1. Recovery portrayed at the sector level, not by discrete provider type
Consulting and industry reports frame 2024–2025 as a period of partial financial recovery across health-care profit pools and segments—McKinsey shows payer EBITDA recovering toward a projected $78 billion by 2028 and says EBITDA recovery will continue across most segments, but it does not parcel that recovery into granular provider‑type shifts like DME vs. behavioral health [1]. L.E.K. and EY likewise describe trends (declining hospital margins, ambulatory and home growth) rather than a ranked list of which provider type “recovered the most” [3] [2].
2. Home-based care and ambulatory services singled out as growth engines
Multiple firms point to outsized volume growth outside hospitals: EY projects inpatient growth of roughly 3% versus ambulatory surgery expansion of ~21% and home health growth of ~22% between 2024 and 2034, signaling that the recovery and long‑term growth momentum favored home health and ambulatory modalities [2]. This is the clearest evidence in the reporting that home health and related site‑of‑care shifts drove meaningful recovery gains [2].

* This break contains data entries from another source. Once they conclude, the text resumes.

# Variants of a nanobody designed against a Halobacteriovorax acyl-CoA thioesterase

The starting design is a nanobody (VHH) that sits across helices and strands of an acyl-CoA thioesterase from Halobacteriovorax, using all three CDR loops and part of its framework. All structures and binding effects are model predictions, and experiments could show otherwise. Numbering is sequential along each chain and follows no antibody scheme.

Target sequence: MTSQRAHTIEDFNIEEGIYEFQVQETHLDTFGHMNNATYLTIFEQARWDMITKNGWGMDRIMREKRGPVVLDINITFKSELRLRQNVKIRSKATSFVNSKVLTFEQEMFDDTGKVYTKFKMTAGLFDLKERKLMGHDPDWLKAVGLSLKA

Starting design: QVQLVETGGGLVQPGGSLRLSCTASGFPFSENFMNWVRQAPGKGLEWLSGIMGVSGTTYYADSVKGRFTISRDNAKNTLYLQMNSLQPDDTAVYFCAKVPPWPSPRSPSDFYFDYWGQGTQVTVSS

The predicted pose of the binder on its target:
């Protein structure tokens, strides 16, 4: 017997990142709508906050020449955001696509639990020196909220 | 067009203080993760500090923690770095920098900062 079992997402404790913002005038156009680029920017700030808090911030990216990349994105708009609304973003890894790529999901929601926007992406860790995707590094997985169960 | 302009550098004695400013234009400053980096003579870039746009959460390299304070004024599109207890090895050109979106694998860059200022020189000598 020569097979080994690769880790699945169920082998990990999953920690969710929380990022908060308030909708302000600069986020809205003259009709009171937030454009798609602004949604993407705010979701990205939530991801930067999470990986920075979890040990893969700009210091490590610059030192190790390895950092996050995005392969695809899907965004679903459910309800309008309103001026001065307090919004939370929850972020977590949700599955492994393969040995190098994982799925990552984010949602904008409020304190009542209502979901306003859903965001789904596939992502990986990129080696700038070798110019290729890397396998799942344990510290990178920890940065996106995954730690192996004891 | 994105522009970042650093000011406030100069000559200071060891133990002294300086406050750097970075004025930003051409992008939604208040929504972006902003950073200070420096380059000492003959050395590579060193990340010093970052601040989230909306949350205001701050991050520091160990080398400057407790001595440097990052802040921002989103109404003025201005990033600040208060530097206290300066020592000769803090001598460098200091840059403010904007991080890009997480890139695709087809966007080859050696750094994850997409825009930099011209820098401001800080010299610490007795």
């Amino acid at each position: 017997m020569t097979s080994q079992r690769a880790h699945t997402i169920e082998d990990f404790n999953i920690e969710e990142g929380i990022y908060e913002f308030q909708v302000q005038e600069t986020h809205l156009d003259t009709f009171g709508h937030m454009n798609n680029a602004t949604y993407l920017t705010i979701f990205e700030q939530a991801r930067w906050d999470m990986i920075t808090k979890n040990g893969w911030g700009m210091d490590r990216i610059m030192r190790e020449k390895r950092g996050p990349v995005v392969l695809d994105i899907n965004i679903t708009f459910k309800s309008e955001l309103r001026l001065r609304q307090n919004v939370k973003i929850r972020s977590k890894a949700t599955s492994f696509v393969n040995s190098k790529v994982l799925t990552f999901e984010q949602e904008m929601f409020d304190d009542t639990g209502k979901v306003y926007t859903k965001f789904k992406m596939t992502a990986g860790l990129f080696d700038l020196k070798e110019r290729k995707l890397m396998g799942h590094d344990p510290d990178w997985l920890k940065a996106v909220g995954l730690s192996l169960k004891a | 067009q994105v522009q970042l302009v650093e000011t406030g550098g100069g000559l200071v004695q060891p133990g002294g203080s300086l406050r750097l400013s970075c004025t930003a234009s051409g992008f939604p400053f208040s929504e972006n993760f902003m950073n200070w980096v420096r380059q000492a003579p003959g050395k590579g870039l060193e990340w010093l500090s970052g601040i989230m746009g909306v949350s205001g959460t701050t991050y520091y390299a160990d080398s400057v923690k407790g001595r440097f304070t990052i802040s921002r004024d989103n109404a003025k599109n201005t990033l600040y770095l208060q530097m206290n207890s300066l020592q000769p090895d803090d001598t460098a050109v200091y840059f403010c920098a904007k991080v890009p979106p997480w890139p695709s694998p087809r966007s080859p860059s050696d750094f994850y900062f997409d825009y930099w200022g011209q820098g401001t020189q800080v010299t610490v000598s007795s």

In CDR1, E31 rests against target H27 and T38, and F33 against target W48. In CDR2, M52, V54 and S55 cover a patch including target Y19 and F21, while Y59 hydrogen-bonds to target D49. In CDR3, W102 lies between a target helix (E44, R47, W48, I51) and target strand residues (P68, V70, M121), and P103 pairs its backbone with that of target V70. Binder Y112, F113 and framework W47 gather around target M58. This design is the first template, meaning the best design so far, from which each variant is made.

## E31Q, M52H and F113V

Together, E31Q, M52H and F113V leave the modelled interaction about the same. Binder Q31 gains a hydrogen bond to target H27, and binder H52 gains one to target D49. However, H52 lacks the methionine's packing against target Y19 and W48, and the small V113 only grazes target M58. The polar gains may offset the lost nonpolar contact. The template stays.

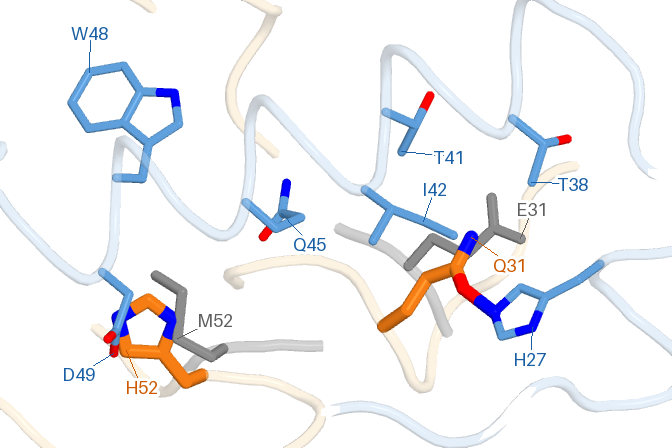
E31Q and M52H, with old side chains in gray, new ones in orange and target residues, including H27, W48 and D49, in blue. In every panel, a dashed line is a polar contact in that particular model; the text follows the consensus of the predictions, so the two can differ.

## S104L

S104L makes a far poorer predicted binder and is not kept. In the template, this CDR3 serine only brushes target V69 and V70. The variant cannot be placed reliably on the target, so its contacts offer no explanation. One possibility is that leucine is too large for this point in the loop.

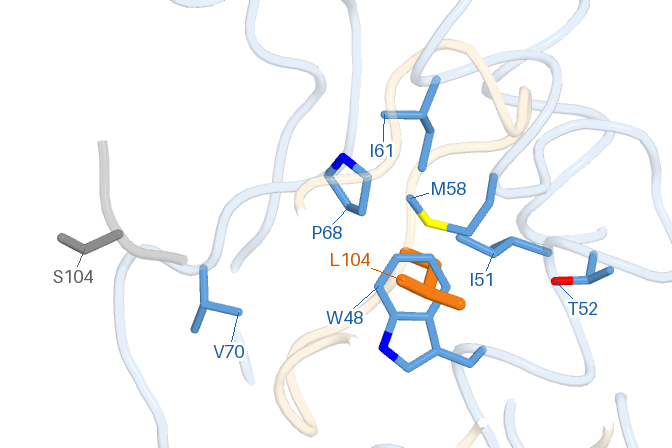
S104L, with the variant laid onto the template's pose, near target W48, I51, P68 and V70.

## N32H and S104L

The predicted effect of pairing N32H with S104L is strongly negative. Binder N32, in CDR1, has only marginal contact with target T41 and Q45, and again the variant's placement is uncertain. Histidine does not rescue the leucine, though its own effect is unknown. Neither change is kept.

3. Behavioral health and telehealth — prominence without precise recovery math
Behavioral health and telehealth appear in trend lists as growth and strategic priorities—Cigna identifies measurement‑based behavioral health care and telehealth‑enabled services among 2025 trends, and PwC and other analyses emphasize hybrid delivery models and digital channels—yet the available sources do not quantify how much recovery each provider type captured in 2024–2025 [4] [5]. In short: behavioral health and telehealth show directional recovery importance but no comparative numbers [4] [5].
4. Technology, HST and specialty pharmacy claimed increasing EBITDA share
McKinsey and other analyses document that health services & technology (HST) and specialty pharmacy have taken a rising share of industry EBITDA—HST and specialty pharmacy grew from 16% of EBITDA in 2019 to an estimated 19% in 2024—indicating that provider types tied to technology platforms, analytics, and specialty drug administration were important drivers of financial rebound even when not enumerated by “provider type” labels like DME or PT [1].

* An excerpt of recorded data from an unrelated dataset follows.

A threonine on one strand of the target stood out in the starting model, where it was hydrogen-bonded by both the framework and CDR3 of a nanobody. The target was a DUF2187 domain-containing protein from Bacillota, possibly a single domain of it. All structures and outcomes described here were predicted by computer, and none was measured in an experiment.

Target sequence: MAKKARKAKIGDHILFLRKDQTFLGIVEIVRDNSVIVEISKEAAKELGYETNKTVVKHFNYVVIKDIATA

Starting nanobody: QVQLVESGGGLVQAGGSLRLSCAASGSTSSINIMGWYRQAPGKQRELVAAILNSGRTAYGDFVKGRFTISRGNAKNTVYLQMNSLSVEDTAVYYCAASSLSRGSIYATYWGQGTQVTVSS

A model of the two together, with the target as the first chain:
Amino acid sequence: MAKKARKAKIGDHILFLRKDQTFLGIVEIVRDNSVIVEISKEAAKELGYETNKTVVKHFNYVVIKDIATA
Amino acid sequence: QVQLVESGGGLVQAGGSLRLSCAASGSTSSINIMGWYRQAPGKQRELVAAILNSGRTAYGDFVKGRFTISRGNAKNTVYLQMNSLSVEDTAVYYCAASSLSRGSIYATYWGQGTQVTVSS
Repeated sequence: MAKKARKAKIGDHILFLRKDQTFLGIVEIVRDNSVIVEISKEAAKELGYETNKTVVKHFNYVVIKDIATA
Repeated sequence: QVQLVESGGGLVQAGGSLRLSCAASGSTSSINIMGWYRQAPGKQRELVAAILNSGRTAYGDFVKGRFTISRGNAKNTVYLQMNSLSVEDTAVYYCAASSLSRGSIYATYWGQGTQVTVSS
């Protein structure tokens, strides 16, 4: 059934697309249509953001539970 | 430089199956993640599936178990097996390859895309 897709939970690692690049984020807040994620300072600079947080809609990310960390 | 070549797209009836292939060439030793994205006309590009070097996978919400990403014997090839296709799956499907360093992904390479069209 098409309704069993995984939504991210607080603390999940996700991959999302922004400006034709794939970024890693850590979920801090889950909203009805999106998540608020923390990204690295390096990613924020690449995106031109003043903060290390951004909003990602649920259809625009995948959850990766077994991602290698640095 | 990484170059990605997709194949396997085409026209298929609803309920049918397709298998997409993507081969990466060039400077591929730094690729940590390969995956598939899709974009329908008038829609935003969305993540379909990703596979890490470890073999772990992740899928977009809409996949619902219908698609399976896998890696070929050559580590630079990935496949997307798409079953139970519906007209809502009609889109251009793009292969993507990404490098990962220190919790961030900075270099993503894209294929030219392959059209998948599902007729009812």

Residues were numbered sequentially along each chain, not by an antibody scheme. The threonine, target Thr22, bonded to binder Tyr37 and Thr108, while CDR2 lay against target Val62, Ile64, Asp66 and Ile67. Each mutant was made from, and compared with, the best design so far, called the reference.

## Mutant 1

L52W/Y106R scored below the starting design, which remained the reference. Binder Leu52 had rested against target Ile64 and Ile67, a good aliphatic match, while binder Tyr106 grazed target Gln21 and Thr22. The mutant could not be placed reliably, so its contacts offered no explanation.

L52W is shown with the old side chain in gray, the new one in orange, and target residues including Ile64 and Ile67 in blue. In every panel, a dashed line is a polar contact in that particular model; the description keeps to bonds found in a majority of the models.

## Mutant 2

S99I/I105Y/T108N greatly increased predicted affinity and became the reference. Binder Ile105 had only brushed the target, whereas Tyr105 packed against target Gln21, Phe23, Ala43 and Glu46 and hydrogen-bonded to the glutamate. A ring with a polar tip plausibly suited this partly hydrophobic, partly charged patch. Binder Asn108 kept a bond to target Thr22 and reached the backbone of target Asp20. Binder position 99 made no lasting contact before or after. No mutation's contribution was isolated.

5. Revenue mix and policy drivers complicate attribution
Reports warn that macro drivers—Medicaid redeterminations reducing enrollment, reimbursement pressures, and labor shortages—alter where recovery shows up. McKinsey and L.E.K. caution that reimbursement change dynamics and operating‑margin volatility mean a provider‑type that grows volume (e.g., home health) may not proportionally capture profits without favorable rates and workforce fixes [1] [3]. These structural caveats limit any definitive claim about which provider type “accounted for the largest recovery shifts” [1] [3].
6. What the sources do not provide — the critical data gap
No source in the provided set publishes a cross‑provider breakdown that isolates behavioral health, home health, telehealth, DME or durable medical equipment into comparable recovery‑shift metrics for 2024–2025. The materials synthesize macro trends, EBITDA projections, and modality growth forecasts but do not deliver the requested ranked attribution by provider type [1] [2]. Available sources do not mention a single, comparable table or dataset that assigns percentage recovery to the provider types you listed [1] [2].
7. Practical takeaway for analysts and buyers
If you need a definitive ranking, the assembled reporting suggests starting with home health and ambulatory/ASC channels as the likeliest leaders in volume‑led recovery, with HST and specialty pharmacy showing stronger profit‑pool gains—and behavioral health and telehealth important for care delivery transformation—then commissioning or seeking claims‑level and payer‑level analyses to quantify shifts by provider type, because current public consulting reports do not supply that disaggregated attribution [2] [1] [4].
Limitations: This article uses only the supplied sources; those sources emphasize sector‑level trends and projections (EBITDA shifts, ambulatory/home growth) rather than the per‑provider‑type numerical breakdown you asked for [1] [2].